Back in the day, someone who knew your every move was labeled a stalker. Police would be called and you’d live with the anxiety of always looking over your shoulder. Nowadays, we live with countless of these stalkers without batting an eye; and it starts with sharing our locations.
Platforms like Snapchat, Find My iPhone, Life360 and even Instagram allow for people to track the whereabouts of other users. This is an invasion of basic personal privacy, revealing where and when someone lives, eats, exercises and socializes.
Location sharing establishes a culture that normalizes surveillance. People who are used to being tracked begin to stop worrying about who can see their locations. This obvious disregard of safety can result in people opting to share locations on other platforms, opening the door for hackers and other unwanted figures to track them.
Location surveillance is common amongst parents and children, weakening not only the independence of children, but also preventing them from ever becoming trustworthy people. In my experience, kids who aren’t tracked by their parents are much more transparent and communicative with them about what they are doing outside of the house.
In the past, before modern technology, teenagers had to worry only about making it home for curfew. Nowadays, kids who are monitored constantly by their parents make decisions completely governed by if their parents will be upset about where they are, limiting their ability to experience the real world.
In relationships, conflict can brew from partners overanalyzing each other’s locations. Location tracking technology can even open the door for controlling partners to further monitor every aspect of their partner’s life.

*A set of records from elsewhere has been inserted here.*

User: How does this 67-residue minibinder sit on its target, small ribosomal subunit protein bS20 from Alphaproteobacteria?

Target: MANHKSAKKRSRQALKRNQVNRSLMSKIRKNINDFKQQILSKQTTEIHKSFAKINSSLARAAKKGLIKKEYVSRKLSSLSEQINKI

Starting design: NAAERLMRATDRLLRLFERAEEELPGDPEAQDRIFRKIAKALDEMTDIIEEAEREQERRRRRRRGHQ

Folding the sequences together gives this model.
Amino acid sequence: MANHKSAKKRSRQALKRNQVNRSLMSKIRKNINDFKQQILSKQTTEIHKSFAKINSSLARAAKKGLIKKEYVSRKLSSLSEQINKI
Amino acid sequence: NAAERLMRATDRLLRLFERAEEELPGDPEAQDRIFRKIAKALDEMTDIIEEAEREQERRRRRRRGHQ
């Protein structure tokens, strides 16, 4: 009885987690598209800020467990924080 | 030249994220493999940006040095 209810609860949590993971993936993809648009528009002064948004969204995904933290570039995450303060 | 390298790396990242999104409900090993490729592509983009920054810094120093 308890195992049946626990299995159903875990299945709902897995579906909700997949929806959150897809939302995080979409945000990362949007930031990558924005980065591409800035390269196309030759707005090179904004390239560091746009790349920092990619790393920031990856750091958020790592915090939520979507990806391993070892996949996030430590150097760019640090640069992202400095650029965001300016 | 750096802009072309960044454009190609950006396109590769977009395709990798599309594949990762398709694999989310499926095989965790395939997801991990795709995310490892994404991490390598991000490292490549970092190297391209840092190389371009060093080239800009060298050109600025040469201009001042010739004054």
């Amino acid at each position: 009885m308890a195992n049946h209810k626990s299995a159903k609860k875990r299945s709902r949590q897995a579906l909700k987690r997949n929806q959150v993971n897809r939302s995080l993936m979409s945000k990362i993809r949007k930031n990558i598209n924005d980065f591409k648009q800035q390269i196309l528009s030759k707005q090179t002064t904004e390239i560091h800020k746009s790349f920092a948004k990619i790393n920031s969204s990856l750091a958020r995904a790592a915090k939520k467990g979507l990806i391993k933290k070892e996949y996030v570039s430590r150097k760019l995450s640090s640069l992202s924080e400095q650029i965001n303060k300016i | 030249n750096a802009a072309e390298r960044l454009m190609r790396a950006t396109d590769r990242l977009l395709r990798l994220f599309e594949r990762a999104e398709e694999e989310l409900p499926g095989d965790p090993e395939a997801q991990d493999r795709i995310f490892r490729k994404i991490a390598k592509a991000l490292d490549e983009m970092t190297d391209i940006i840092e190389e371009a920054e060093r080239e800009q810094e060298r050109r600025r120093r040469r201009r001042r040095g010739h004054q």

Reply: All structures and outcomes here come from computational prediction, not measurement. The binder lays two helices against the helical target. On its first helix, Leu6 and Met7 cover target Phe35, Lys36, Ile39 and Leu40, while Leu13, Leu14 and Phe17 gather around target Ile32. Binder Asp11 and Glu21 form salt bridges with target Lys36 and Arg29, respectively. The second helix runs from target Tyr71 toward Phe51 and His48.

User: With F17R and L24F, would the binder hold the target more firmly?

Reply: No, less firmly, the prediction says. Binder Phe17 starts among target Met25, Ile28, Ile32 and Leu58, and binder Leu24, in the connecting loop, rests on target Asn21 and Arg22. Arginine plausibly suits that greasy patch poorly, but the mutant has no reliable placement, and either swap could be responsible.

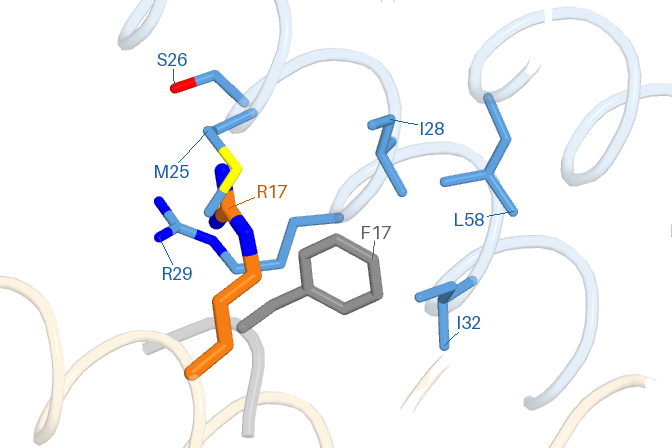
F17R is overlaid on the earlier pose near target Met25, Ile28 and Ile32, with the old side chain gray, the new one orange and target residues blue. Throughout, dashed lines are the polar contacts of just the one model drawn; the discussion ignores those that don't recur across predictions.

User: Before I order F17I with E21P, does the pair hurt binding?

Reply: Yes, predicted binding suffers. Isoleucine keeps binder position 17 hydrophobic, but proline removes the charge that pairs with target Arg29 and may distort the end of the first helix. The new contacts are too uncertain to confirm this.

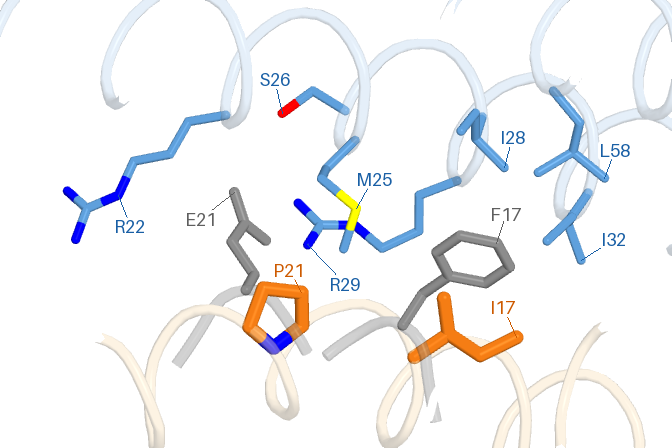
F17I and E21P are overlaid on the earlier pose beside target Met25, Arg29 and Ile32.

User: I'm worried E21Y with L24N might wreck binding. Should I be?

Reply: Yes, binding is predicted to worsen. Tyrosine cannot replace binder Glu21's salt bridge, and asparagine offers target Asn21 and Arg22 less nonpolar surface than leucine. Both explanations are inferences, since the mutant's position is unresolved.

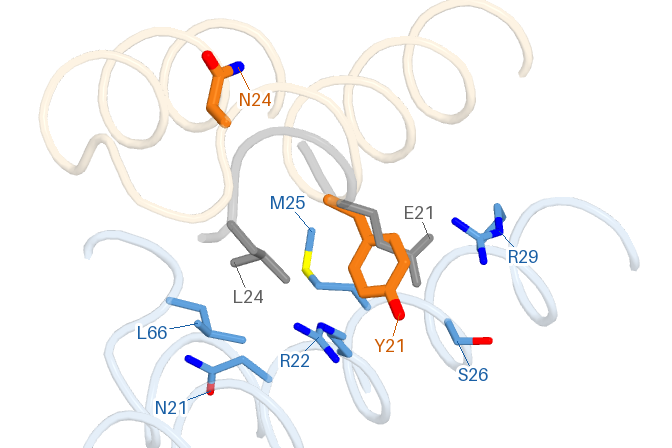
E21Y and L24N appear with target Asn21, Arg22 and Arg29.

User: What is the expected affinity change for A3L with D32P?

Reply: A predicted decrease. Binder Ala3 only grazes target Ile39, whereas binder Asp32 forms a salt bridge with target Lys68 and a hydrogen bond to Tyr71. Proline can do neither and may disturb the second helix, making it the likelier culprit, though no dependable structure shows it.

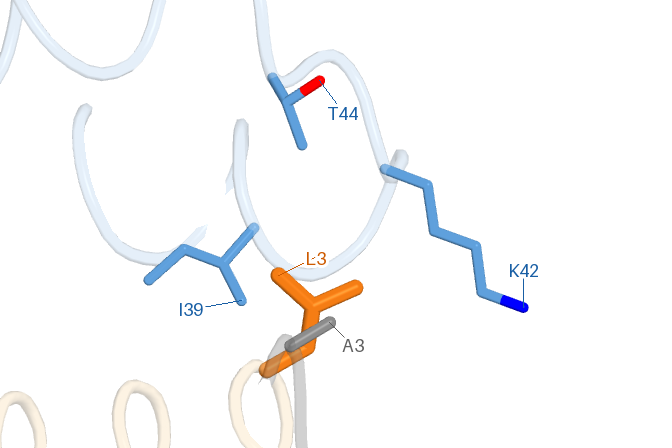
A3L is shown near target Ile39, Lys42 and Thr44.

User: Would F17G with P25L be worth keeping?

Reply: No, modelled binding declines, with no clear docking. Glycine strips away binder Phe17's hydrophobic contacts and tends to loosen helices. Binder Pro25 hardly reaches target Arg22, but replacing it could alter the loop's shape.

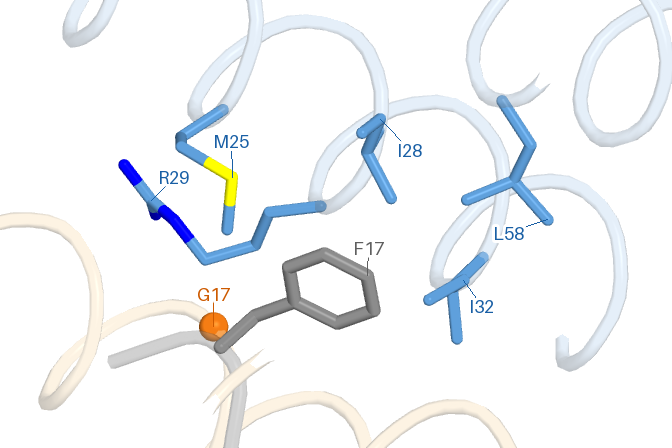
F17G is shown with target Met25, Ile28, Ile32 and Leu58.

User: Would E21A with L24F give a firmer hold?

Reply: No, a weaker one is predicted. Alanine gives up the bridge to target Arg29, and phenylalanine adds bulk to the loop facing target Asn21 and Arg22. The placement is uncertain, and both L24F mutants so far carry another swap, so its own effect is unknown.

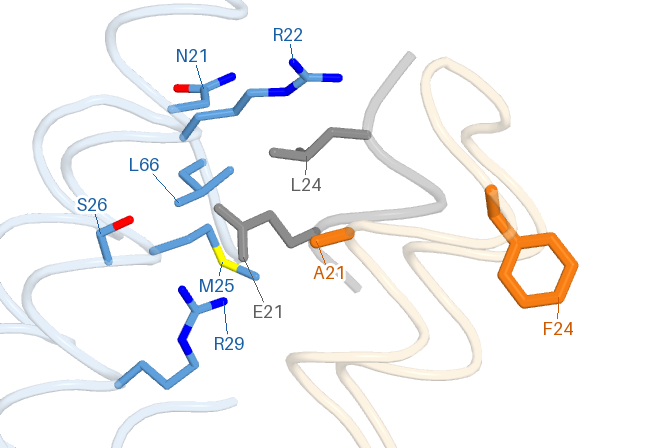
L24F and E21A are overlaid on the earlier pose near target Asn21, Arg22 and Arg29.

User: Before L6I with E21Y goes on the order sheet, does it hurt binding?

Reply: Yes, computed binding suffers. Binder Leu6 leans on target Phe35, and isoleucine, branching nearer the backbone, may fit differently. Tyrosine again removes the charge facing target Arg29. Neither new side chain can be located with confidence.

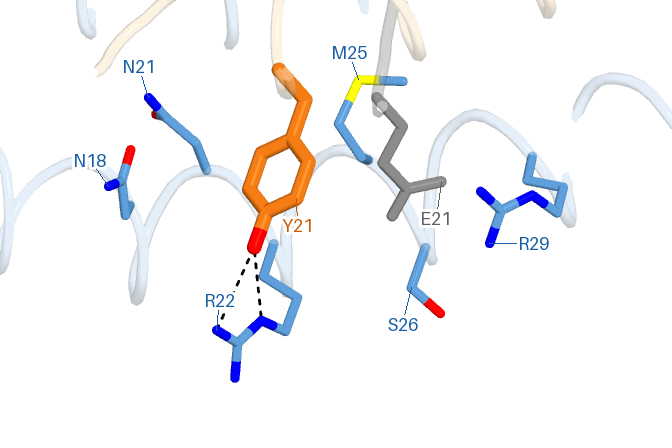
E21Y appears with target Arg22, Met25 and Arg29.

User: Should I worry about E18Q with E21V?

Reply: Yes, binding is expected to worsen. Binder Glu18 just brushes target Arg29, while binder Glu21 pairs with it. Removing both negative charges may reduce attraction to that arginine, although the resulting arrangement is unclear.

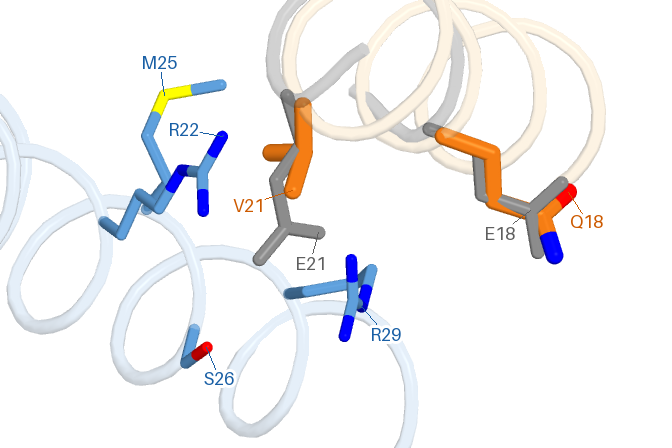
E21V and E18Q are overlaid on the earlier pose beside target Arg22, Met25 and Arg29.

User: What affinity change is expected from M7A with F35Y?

With middle schoolers and high schoolers, teenagers are able to see when their classmates are hanging out without them, which leads to anxiety, insecurity and feeling left out.
In all types of relationships, location tracking is harmful because it allows someone to track others without ever speaking to them, which can often lead to miscommunication and resentment that brews without confrontation. This overreliance on technology leaves people’s communication skills underdeveloped when it comes to conflict.
So, this is your sign to turn off your location, delete Life360 (if your parents allow it) and close Snapmap. The insecurity, anxiety and even danger are not worth the ability for people to see how many times you go to Starbucks a week or when you’re tanning at the beach. Now is your chance: go off the grid.